Problem
From the records below, print exactly the lines starting at the one containing "A mutant with glutamine" and ending at the one containing "A phenylalanine on", ends included, and nothing else.

Data records
━━━━

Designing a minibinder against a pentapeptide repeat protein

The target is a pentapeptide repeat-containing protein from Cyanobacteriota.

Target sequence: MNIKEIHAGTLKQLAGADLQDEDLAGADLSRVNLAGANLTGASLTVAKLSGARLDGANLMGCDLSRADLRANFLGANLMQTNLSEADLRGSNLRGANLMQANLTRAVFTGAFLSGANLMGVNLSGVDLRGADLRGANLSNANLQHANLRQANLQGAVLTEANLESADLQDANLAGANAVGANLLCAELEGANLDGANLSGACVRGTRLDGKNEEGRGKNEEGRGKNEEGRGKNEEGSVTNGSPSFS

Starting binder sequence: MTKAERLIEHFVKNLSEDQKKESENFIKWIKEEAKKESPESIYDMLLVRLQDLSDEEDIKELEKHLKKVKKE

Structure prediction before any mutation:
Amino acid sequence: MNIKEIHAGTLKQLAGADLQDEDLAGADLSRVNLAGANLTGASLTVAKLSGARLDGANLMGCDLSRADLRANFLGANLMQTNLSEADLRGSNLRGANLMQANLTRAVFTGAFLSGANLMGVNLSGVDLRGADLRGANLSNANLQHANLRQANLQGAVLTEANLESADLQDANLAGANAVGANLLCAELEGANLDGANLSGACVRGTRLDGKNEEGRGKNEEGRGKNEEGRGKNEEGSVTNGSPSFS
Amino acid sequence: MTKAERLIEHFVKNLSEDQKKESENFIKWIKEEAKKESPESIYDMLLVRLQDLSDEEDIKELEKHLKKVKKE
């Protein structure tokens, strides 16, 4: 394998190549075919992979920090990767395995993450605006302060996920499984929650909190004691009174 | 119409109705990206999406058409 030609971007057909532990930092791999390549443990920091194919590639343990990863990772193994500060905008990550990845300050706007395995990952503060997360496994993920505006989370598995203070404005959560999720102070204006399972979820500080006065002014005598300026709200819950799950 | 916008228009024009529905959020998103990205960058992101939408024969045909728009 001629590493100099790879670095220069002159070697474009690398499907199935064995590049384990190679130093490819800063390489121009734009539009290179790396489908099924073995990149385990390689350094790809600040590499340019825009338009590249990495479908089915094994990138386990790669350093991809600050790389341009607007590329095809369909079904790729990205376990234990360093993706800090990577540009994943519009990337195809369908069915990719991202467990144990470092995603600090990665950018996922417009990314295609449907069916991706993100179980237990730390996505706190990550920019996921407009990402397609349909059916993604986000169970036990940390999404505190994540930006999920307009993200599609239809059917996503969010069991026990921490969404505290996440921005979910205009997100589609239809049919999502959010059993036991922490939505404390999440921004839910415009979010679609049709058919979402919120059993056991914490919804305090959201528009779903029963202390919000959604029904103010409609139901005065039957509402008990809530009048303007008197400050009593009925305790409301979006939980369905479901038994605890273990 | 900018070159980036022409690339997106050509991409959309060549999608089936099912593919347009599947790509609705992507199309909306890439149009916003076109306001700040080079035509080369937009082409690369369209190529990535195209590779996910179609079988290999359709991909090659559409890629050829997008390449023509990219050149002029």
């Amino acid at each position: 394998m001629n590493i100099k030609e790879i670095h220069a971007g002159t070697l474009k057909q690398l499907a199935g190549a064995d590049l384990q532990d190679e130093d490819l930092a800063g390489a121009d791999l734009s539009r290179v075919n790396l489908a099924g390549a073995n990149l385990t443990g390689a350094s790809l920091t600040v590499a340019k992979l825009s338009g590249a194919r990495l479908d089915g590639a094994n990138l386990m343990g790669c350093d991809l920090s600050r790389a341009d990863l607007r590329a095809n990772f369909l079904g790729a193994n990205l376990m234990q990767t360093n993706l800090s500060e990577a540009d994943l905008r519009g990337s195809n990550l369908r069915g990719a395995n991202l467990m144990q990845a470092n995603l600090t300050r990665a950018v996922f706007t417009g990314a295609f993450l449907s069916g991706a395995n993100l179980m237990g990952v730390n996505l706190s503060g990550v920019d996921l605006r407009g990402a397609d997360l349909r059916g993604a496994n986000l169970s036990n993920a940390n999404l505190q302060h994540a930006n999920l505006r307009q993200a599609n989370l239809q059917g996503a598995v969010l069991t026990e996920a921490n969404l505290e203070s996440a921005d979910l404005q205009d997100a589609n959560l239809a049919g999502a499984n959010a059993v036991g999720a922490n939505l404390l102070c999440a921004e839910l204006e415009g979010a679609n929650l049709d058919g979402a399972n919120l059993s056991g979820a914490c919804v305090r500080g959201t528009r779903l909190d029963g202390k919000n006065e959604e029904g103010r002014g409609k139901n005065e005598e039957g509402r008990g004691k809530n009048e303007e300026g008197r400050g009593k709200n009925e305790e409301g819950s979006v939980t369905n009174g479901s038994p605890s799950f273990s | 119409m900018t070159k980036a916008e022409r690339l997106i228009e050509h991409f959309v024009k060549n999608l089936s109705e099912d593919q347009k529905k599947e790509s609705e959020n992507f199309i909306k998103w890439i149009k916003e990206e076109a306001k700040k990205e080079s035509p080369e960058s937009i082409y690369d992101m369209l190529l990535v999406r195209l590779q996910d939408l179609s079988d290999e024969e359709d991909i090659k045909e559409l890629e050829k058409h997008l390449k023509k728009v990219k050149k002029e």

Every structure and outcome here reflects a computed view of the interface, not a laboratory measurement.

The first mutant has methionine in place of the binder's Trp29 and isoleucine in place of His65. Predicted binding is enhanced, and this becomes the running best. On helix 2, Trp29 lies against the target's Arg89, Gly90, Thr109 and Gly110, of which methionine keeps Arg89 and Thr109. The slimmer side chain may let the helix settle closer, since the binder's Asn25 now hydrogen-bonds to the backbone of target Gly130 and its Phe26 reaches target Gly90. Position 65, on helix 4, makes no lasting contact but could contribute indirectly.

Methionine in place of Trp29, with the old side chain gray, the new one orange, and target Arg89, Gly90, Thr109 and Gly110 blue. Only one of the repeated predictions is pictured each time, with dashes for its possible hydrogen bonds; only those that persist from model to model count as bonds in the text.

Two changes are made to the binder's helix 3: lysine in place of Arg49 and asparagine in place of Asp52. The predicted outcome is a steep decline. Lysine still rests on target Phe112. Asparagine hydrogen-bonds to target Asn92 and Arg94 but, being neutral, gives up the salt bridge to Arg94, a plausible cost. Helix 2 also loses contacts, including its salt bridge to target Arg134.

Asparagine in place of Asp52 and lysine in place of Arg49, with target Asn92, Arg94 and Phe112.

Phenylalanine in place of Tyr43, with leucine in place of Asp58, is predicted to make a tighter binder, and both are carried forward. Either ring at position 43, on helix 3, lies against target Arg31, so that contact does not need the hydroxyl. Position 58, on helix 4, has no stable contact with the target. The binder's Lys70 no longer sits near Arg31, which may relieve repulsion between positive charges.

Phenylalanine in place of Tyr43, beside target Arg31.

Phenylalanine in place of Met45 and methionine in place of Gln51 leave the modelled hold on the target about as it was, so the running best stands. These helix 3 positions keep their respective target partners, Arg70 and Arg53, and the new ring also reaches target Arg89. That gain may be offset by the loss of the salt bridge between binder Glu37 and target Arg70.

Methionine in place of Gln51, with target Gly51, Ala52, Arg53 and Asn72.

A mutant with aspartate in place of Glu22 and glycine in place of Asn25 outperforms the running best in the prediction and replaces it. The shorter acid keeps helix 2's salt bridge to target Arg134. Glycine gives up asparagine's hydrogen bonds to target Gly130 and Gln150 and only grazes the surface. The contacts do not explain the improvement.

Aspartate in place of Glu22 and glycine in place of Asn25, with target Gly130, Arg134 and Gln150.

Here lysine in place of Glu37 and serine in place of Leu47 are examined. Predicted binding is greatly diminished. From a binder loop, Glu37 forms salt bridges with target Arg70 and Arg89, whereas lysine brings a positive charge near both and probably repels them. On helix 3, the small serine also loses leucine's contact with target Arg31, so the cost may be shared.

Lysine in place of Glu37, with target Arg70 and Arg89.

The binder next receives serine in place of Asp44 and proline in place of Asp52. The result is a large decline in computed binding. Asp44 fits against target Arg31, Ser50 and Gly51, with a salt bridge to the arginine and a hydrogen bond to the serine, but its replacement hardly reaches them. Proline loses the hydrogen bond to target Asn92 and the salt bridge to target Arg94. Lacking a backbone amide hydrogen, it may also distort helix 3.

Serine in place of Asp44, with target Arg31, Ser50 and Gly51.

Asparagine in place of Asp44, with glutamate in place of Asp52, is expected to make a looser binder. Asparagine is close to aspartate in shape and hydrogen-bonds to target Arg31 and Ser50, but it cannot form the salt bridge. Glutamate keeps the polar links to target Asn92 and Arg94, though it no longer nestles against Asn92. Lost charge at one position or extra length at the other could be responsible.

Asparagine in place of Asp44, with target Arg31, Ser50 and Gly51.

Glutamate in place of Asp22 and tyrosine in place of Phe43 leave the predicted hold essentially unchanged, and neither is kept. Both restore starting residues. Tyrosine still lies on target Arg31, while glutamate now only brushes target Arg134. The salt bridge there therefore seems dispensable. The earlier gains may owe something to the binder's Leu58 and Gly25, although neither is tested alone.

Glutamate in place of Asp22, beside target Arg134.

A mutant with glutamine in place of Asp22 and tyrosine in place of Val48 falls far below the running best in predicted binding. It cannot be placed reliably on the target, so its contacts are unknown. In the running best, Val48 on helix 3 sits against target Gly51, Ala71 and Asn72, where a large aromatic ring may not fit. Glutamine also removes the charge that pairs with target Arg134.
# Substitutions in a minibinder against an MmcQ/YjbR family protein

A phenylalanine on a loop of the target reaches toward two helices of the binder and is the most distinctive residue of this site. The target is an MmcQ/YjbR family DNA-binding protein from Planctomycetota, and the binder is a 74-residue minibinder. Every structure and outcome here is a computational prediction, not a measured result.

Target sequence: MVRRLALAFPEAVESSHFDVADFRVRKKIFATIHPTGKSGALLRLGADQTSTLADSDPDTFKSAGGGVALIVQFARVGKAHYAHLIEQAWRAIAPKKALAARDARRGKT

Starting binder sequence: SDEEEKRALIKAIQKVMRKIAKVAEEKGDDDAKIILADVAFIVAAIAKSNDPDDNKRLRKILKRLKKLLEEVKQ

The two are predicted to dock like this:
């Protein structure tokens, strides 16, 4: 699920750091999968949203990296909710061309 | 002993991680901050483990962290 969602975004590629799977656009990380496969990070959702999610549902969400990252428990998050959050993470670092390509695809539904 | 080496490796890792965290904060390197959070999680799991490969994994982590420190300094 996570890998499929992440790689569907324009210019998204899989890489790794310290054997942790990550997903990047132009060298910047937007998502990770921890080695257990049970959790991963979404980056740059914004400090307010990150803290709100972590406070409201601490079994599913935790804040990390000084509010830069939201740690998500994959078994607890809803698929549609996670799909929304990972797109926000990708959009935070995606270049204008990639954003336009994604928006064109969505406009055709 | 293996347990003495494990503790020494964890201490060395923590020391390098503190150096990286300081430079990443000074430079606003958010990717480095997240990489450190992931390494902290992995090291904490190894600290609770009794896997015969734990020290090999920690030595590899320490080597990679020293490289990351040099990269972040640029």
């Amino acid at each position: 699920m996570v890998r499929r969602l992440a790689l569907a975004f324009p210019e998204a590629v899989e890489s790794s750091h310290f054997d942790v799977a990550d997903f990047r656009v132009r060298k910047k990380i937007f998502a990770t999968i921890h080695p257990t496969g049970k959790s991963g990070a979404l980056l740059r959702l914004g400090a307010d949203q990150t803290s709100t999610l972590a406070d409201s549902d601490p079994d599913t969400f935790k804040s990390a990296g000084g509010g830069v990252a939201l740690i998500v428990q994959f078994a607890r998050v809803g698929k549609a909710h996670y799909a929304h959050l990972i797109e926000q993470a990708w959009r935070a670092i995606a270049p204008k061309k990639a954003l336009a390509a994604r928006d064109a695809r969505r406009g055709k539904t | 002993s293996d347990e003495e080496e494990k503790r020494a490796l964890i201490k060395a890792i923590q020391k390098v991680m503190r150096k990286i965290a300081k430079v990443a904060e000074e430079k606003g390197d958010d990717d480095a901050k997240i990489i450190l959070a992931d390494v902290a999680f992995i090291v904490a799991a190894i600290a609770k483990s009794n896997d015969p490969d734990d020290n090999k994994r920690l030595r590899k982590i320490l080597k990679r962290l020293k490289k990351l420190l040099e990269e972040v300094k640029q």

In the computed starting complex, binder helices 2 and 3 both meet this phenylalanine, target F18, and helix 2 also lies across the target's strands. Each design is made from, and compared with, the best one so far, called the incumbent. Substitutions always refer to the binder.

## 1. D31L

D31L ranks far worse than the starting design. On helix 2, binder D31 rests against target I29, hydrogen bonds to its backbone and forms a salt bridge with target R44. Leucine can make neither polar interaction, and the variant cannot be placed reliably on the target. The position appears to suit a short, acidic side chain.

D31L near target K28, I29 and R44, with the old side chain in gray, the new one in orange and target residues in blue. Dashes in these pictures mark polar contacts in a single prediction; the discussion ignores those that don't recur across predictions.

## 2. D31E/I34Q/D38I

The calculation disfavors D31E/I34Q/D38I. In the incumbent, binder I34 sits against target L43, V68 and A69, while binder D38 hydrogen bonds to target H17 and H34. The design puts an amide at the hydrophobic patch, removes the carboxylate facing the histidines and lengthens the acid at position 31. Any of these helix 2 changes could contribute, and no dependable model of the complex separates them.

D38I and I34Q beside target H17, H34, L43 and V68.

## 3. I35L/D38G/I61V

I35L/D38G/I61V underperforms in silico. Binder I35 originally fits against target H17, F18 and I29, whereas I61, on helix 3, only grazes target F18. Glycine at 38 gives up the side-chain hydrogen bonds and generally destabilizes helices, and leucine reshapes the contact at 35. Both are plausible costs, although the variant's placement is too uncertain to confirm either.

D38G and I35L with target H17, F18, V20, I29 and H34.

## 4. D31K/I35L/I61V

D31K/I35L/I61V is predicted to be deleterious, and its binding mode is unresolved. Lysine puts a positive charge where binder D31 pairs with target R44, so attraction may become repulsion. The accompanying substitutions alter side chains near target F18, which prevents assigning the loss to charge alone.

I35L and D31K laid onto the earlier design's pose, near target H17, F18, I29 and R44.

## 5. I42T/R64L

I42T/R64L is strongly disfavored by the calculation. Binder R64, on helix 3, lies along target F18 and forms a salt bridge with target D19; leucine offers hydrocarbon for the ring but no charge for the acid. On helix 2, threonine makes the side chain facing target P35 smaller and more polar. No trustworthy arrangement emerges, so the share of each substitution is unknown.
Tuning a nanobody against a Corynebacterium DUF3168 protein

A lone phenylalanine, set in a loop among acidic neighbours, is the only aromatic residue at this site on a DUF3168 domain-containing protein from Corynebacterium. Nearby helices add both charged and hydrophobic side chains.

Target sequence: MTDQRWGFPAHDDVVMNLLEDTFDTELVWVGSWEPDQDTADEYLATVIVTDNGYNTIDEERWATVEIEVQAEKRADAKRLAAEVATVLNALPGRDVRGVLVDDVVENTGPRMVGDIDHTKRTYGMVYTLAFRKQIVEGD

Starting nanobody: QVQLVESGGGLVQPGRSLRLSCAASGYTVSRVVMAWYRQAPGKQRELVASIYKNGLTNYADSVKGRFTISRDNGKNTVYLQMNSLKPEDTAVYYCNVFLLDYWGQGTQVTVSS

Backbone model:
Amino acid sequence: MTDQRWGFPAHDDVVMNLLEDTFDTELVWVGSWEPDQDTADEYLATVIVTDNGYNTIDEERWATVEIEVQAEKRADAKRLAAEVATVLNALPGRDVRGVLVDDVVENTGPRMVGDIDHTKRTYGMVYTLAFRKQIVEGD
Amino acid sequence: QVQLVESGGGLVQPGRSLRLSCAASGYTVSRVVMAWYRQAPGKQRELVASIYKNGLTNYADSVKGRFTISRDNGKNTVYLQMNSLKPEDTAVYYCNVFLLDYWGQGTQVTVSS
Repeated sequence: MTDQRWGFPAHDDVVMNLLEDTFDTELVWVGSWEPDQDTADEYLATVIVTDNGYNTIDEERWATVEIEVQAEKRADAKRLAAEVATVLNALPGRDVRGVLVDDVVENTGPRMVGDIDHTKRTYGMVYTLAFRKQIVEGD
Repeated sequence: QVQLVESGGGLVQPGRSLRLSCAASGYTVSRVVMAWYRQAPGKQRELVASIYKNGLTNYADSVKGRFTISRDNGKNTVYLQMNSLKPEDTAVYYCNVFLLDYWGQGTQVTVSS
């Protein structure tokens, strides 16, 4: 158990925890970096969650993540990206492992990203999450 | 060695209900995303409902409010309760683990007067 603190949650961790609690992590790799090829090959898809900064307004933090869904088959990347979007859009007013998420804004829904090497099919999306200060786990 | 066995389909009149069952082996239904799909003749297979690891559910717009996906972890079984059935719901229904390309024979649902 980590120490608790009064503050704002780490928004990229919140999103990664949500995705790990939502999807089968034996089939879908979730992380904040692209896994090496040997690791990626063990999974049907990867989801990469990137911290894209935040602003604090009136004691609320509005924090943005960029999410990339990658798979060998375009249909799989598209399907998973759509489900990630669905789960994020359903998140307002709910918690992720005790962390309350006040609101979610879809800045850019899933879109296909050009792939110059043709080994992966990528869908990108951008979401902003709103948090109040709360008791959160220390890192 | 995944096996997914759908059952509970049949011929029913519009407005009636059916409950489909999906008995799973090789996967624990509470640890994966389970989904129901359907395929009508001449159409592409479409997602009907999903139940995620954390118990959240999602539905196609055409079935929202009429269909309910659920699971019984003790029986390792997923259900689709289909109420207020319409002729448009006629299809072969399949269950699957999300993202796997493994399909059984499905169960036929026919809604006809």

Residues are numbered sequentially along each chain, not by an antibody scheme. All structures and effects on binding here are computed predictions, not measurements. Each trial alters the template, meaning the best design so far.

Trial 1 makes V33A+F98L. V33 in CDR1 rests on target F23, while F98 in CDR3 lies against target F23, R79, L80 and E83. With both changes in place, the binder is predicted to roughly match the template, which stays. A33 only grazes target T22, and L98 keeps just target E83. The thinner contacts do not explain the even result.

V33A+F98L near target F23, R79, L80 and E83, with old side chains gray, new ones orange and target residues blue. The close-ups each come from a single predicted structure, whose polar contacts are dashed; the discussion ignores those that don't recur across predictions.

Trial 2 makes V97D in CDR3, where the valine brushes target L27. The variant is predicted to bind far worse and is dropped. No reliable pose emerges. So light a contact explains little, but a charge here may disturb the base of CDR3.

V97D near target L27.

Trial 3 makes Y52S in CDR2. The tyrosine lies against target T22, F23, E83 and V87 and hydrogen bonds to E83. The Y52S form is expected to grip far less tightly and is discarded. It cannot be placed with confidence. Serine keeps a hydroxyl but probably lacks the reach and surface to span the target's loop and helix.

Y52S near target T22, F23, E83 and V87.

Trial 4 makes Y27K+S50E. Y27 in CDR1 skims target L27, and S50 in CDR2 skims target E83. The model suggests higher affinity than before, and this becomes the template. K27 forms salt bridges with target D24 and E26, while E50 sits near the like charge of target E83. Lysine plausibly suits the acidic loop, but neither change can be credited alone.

━━━━

Your solution
A mutant with glutamine in place of Asp22 and tyrosine in place of Val48 falls far below the running best in predicted binding. It cannot be placed reliably on the target, so its contacts are unknown. In the running best, Val48 on helix 3 sits against target Gly51, Ala71 and Asn72, where a large aromatic ring may not fit. Glutamine also removes the charge that pairs with target Arg134.
# Substitutions in a minibinder against an MmcQ/YjbR family protein

A phenylalanine on a loop of the target reaches toward two helices of the binder and is the most distinctive residue of this site. The target is an MmcQ/YjbR family DNA-binding protein from Planctomycetota, and the binder is a 74-residue minibinder. Every structure and outcome here is a computational prediction, not a measured result.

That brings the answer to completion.